To do | Which lines of the records below contain the word "pose"? Report each of them in full.

* * *

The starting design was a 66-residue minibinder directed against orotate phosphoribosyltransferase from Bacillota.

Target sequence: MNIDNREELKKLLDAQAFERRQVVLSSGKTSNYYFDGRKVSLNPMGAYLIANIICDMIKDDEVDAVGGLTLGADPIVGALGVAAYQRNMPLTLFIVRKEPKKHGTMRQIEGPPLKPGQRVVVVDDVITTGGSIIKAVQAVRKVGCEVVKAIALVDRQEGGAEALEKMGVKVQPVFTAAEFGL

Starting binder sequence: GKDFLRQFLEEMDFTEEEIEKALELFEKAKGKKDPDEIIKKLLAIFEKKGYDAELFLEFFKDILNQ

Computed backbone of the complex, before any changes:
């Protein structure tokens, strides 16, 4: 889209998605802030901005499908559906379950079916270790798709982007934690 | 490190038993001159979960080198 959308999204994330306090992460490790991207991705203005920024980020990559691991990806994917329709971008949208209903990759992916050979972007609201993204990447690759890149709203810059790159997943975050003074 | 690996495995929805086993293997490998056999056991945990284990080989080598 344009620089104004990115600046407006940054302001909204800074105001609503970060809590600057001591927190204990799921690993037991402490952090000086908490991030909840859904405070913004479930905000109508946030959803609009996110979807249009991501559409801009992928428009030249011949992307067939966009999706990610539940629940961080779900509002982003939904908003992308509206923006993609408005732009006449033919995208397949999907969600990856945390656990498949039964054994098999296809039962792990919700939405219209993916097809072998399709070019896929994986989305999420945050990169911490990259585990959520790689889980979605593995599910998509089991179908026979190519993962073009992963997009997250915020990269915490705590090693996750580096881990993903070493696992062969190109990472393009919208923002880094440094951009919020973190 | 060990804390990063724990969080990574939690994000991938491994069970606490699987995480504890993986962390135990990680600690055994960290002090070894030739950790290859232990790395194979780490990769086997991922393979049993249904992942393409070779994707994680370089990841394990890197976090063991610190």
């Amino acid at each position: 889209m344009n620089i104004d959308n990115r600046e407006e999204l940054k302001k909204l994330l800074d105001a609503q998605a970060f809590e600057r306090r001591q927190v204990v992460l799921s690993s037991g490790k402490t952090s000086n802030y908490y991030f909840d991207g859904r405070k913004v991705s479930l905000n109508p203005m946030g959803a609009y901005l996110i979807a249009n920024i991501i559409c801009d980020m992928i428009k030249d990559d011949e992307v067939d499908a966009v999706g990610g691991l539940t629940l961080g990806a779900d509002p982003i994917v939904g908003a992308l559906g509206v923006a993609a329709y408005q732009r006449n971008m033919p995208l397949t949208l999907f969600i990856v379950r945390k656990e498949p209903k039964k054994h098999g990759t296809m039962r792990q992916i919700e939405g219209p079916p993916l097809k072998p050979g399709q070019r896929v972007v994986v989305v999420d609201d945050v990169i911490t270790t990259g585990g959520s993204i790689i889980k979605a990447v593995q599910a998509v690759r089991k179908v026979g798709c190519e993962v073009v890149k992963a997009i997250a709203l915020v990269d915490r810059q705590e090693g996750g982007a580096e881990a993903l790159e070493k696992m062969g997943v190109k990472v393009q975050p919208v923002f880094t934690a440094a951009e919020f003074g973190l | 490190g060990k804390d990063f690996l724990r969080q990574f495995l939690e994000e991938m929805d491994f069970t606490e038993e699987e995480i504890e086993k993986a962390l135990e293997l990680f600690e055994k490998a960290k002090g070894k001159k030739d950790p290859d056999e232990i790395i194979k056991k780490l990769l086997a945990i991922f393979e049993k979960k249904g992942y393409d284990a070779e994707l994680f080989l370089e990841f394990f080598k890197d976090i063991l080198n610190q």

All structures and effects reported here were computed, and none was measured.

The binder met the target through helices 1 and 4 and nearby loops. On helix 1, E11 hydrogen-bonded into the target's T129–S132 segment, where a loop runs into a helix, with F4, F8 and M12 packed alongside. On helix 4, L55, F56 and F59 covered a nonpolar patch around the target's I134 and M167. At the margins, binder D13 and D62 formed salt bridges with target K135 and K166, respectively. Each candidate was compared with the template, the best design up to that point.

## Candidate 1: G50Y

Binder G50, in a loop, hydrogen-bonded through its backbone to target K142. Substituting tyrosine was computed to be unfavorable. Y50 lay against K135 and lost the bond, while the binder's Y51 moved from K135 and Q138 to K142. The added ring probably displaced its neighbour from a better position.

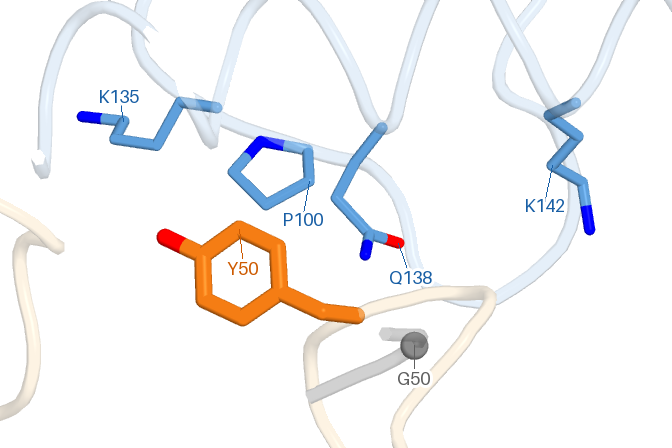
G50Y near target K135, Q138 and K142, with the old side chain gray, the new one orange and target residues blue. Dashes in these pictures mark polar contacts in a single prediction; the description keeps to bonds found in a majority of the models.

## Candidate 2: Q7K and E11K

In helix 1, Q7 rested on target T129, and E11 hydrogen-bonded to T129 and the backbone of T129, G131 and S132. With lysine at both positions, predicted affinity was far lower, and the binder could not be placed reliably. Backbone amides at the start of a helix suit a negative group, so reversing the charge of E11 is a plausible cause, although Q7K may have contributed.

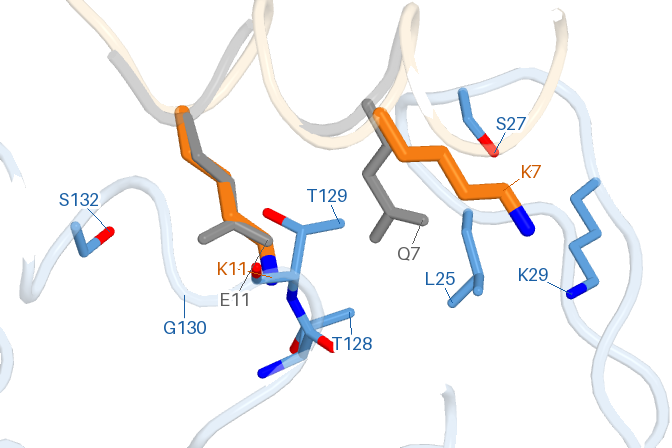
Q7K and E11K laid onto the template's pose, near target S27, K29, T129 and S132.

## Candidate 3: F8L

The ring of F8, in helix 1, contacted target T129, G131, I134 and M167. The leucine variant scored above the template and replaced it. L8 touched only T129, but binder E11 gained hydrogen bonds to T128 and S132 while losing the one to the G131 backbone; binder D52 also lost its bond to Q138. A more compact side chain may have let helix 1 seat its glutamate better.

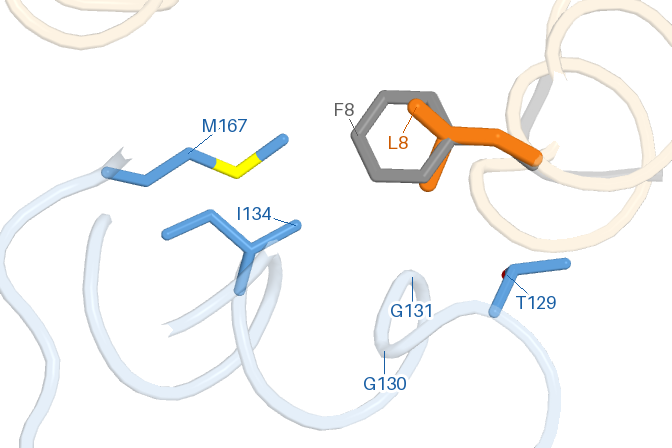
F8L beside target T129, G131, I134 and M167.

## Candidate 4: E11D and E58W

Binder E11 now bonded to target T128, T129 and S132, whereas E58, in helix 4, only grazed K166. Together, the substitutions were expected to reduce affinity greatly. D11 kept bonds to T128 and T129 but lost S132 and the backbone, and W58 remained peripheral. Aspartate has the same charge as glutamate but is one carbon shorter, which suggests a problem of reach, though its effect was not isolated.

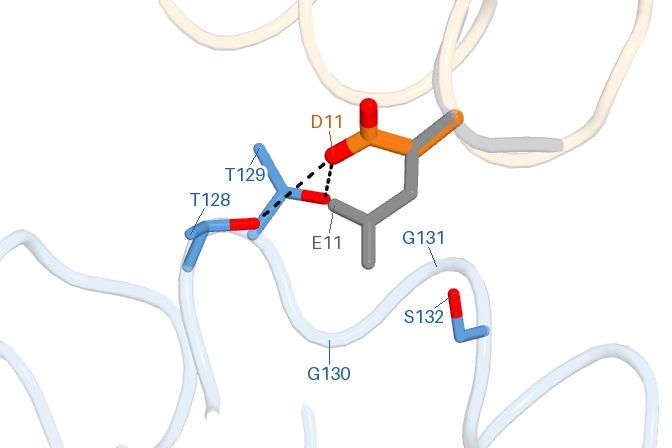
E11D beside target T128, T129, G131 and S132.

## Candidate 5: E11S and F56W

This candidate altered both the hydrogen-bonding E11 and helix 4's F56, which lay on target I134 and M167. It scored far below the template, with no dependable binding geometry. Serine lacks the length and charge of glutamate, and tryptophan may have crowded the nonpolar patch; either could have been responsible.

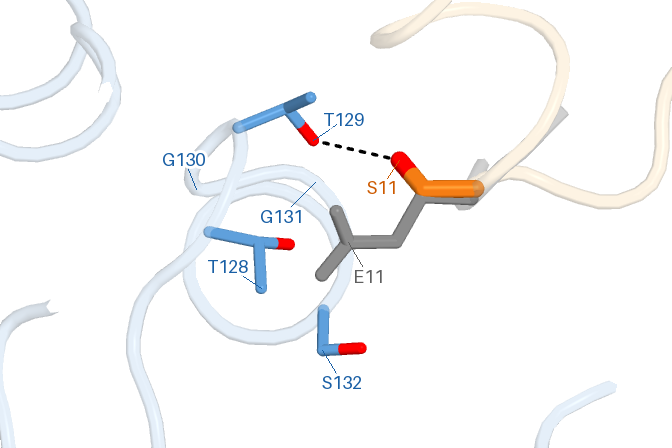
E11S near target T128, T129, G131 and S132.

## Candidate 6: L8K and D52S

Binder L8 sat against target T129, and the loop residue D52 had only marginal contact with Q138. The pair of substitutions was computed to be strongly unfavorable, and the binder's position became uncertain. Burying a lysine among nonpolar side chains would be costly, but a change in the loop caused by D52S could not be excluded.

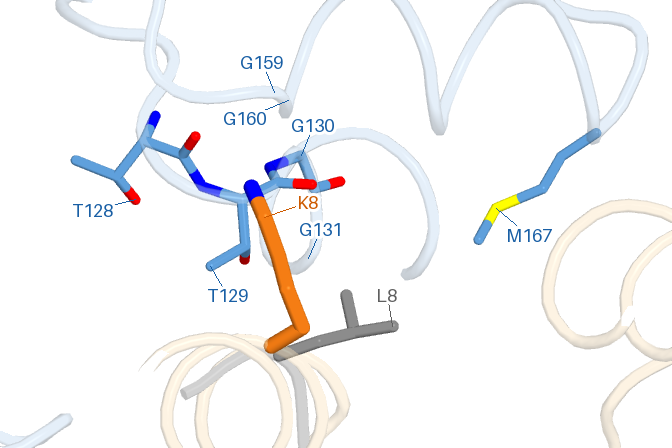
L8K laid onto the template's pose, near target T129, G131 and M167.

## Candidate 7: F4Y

* * *

Output below |
Q7K and E11K laid onto the template's pose, near target S27, K29, T129 and S132.
L8K laid onto the template's pose, near target T129, G131 and M167.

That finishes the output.